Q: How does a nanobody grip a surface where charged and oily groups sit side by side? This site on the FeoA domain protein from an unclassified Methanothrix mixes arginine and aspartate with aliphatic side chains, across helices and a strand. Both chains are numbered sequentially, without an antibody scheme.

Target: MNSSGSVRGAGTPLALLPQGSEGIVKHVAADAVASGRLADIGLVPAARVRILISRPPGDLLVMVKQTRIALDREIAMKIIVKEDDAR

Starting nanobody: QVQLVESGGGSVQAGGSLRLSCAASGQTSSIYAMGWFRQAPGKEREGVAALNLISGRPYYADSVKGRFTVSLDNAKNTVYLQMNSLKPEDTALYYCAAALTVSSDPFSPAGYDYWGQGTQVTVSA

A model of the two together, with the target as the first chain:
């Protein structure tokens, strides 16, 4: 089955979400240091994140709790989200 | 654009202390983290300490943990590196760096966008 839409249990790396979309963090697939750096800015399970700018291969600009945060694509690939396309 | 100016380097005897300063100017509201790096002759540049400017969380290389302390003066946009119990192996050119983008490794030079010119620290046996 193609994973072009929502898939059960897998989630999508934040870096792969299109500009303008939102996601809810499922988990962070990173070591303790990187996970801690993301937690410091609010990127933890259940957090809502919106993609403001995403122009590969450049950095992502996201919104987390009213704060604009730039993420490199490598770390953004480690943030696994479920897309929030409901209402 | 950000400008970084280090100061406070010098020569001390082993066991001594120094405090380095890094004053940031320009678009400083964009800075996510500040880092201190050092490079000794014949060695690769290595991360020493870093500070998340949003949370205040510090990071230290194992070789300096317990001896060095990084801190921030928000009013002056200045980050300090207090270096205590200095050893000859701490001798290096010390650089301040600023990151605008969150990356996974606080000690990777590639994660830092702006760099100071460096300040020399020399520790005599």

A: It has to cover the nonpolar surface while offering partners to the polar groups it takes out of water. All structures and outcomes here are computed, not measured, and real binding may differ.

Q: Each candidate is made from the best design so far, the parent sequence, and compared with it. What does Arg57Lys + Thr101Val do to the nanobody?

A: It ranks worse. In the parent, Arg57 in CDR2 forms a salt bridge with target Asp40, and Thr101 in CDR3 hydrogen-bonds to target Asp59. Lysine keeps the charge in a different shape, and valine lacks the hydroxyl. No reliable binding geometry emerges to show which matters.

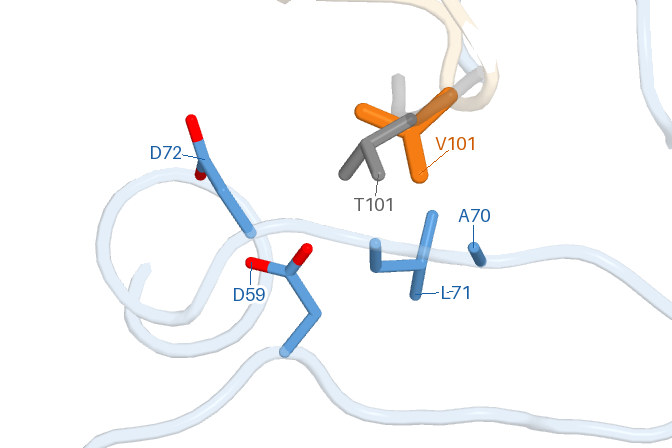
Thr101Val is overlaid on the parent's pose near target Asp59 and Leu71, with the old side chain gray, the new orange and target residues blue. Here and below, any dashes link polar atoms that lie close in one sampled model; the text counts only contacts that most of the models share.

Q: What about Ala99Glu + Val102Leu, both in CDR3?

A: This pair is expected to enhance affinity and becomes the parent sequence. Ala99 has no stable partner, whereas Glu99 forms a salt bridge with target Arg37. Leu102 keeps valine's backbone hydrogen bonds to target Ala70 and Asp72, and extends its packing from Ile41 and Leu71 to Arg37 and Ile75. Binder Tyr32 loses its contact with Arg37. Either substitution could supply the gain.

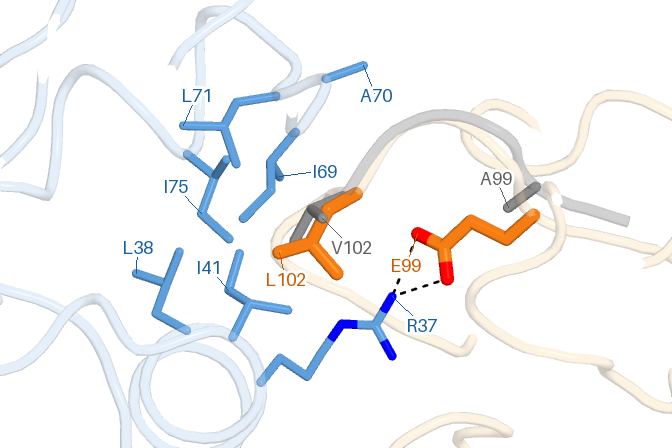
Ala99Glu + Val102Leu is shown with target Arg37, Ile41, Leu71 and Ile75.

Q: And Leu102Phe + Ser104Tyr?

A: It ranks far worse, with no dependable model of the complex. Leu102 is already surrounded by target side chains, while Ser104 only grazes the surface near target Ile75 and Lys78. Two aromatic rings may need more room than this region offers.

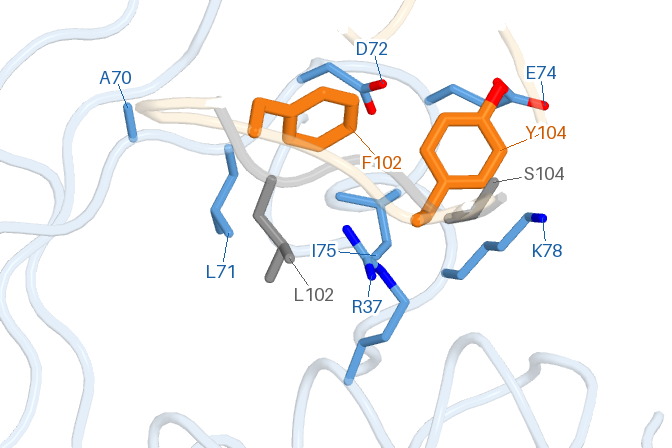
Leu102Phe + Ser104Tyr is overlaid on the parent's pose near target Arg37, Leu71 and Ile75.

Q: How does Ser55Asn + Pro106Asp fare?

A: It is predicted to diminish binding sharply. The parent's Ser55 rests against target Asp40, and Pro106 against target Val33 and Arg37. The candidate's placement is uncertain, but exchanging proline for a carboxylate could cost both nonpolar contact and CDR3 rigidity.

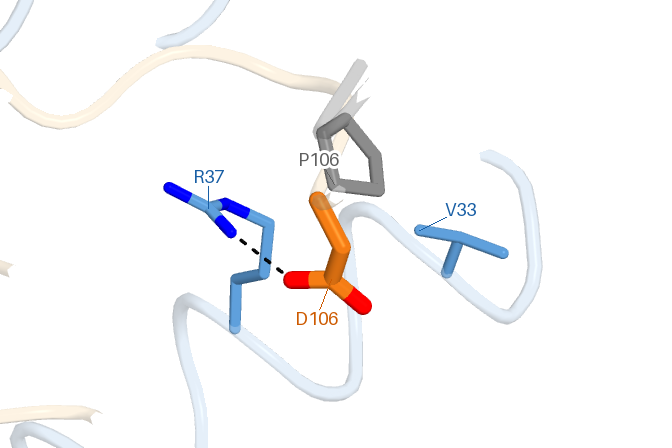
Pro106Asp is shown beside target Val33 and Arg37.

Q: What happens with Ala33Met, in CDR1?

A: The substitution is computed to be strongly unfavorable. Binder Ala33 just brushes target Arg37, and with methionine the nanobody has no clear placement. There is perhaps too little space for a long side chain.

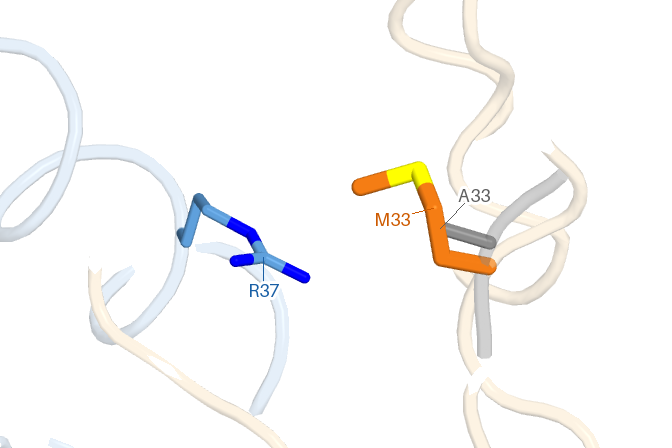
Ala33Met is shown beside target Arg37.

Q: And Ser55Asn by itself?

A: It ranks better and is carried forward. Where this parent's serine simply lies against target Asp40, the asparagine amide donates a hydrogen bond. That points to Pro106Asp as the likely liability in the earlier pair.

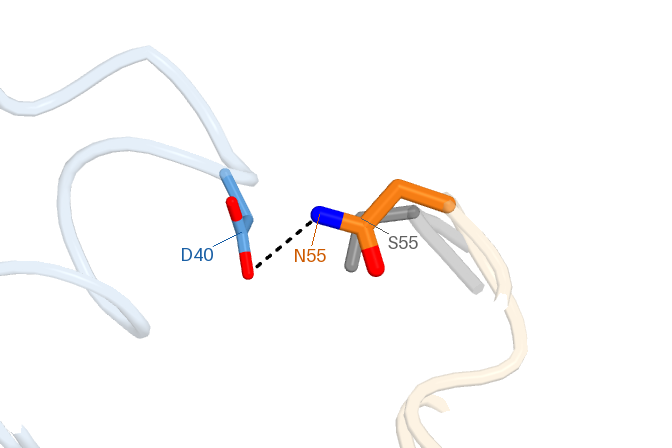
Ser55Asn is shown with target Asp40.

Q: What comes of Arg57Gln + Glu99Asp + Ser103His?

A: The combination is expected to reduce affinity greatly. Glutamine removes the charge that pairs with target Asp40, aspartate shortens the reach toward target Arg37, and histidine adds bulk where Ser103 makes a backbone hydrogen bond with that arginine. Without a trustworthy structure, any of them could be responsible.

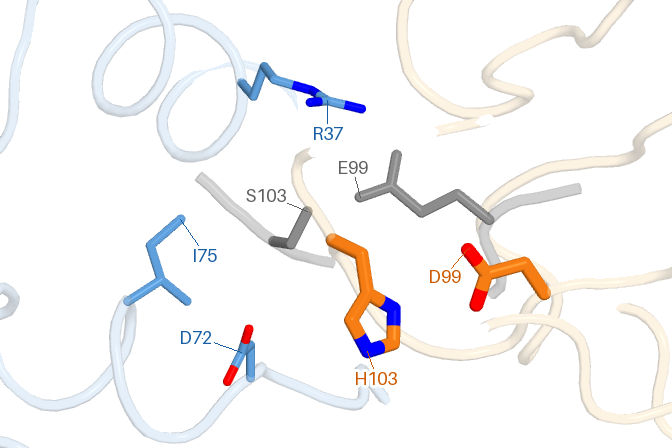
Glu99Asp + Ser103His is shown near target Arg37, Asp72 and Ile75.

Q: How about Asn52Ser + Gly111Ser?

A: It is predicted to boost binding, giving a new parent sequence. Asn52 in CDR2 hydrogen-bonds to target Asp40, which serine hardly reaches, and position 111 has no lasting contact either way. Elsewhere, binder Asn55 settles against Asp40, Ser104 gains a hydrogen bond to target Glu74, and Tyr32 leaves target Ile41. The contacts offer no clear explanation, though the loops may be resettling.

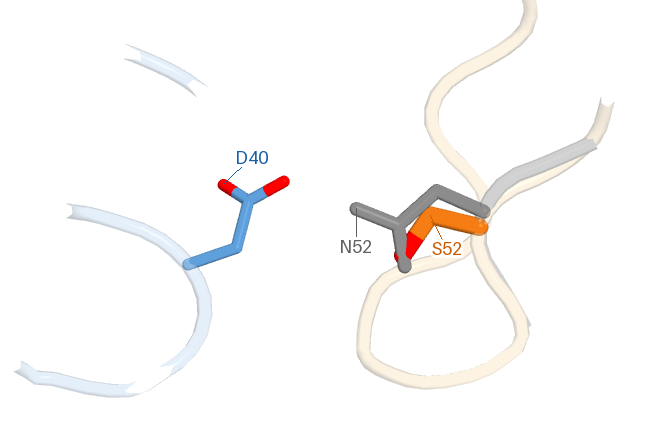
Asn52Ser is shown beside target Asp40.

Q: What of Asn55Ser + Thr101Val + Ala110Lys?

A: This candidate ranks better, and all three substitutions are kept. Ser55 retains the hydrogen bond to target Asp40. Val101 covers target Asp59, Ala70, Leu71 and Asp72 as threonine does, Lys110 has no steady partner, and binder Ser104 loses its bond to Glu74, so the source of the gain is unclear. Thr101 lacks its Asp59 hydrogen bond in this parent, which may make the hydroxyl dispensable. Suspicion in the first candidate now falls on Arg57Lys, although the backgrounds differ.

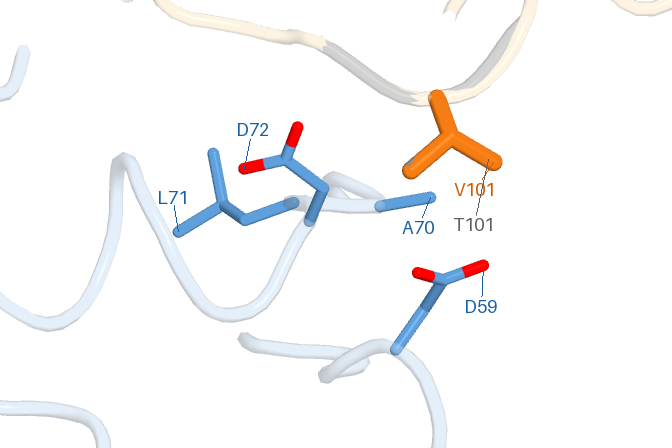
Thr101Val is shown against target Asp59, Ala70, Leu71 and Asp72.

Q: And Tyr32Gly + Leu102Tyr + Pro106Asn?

• _Exercise description_:
Repeat exactly the lines in the entries from the one containing "Q: How about Asn52Ser + Gly111Ser?" to the final line, inclusive, and nothing beyond them; skip pictures.

• _Response box_:
Q: How about Asn52Ser + Gly111Ser?

A: It is predicted to boost binding, giving a new parent sequence. Asn52 in CDR2 hydrogen-bonds to target Asp40, which serine hardly reaches, and position 111 has no lasting contact either way. Elsewhere, binder Asn55 settles against Asp40, Ser104 gains a hydrogen bond to target Glu74, and Tyr32 leaves target Ile41. The contacts offer no clear explanation, though the loops may be resettling.

Asn52Ser is shown beside target Asp40.

Q: What of Asn55Ser + Thr101Val + Ala110Lys?

A: This candidate ranks better, and all three substitutions are kept. Ser55 retains the hydrogen bond to target Asp40. Val101 covers target Asp59, Ala70, Leu71 and Asp72 as threonine does, Lys110 has no steady partner, and binder Ser104 loses its bond to Glu74, so the source of the gain is unclear. Thr101 lacks its Asp59 hydrogen bond in this parent, which may make the hydroxyl dispensable. Suspicion in the first candidate now falls on Arg57Lys, although the backgrounds differ.

Thr101Val is shown against target Asp59, Ala70, Leu71 and Asp72.

Q: And Tyr32Gly + Leu102Tyr + Pro106Asn?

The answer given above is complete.